Segment Open
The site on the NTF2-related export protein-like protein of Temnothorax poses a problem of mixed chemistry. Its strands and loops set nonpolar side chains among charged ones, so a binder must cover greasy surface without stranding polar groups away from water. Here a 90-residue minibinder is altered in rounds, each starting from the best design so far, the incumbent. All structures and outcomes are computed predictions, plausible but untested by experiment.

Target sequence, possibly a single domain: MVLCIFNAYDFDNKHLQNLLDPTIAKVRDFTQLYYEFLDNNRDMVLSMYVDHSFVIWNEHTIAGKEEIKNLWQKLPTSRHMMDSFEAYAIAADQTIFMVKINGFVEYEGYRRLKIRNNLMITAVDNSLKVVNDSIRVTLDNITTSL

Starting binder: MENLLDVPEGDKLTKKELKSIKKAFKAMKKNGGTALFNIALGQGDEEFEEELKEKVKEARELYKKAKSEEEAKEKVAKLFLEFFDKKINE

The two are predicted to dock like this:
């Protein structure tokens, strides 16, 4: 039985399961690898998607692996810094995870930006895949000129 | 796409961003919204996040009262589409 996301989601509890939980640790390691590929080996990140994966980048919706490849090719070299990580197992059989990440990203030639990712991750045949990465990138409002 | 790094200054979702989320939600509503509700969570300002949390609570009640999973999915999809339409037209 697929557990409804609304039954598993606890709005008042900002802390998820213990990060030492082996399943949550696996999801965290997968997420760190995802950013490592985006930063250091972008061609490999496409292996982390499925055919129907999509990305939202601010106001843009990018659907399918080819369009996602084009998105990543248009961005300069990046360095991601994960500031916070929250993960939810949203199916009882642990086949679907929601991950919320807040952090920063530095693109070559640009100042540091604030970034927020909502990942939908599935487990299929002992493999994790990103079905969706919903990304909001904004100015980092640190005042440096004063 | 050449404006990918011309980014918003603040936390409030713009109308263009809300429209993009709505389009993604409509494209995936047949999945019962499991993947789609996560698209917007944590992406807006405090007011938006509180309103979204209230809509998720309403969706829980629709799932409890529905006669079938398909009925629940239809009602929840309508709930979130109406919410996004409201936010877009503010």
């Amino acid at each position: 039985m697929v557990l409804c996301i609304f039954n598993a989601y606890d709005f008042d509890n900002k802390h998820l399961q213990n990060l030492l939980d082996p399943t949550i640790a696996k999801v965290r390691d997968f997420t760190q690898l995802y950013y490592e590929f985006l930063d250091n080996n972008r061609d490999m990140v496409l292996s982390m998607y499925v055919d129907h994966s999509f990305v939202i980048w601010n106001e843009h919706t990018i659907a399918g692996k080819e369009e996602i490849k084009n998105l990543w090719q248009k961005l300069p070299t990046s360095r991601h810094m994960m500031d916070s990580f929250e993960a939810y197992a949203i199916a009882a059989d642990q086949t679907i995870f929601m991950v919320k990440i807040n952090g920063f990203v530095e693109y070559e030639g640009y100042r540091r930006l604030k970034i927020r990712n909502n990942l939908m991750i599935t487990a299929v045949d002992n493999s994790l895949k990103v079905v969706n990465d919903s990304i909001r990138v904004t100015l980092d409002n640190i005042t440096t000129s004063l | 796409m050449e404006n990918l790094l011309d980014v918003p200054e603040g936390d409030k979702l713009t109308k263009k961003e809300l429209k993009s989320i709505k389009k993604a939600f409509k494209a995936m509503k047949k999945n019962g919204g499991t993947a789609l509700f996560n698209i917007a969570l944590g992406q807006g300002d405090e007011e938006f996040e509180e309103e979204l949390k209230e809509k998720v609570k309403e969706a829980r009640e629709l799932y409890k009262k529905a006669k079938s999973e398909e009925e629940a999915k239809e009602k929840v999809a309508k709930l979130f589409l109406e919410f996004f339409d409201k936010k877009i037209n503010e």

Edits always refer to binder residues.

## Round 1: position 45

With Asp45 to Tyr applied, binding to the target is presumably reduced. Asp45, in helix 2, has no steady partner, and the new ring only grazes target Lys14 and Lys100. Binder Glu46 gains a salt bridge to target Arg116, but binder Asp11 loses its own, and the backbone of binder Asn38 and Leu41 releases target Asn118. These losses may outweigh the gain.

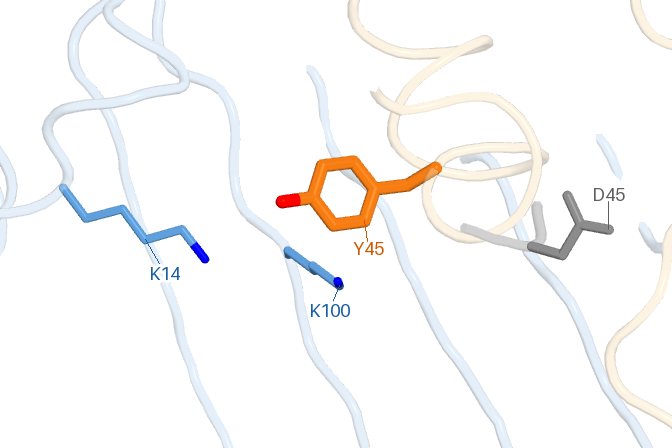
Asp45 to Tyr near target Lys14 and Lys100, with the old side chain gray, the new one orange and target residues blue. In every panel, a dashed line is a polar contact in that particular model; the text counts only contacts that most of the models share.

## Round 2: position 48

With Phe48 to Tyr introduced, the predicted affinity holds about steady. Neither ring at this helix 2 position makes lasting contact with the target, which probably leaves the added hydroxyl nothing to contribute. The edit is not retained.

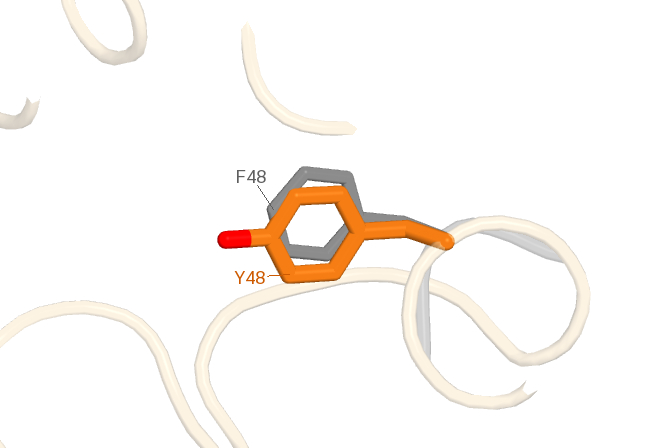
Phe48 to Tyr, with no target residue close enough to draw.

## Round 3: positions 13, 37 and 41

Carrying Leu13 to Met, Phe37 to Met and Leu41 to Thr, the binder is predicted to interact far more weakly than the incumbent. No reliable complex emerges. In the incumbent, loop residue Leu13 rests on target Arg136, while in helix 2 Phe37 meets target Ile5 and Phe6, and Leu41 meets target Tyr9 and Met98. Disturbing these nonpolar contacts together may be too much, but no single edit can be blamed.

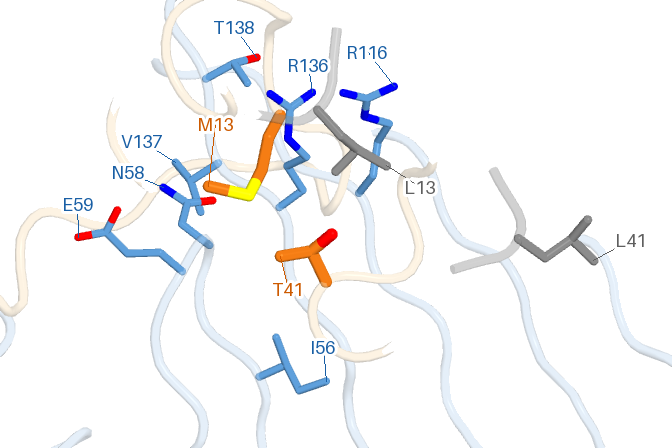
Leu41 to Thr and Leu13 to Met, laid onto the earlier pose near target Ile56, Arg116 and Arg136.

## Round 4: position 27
Segment Closed
Beginning at the line that contains "Phe48 to Tyr, with" and ending at the last line of the data, return each line exactly; no picture belongs in the copy.

Phe48 to Tyr, with no target residue close enough to draw.

## Round 3: positions 13, 37 and 41

Carrying Leu13 to Met, Phe37 to Met and Leu41 to Thr, the binder is predicted to interact far more weakly than the incumbent. No reliable complex emerges. In the incumbent, loop residue Leu13 rests on target Arg136, while in helix 2 Phe37 meets target Ile5 and Phe6, and Leu41 meets target Tyr9 and Met98. Disturbing these nonpolar contacts together may be too much, but no single edit can be blamed.

Leu41 to Thr and Leu13 to Met, laid onto the earlier pose near target Ile56, Arg116 and Arg136.

## Round 4: position 27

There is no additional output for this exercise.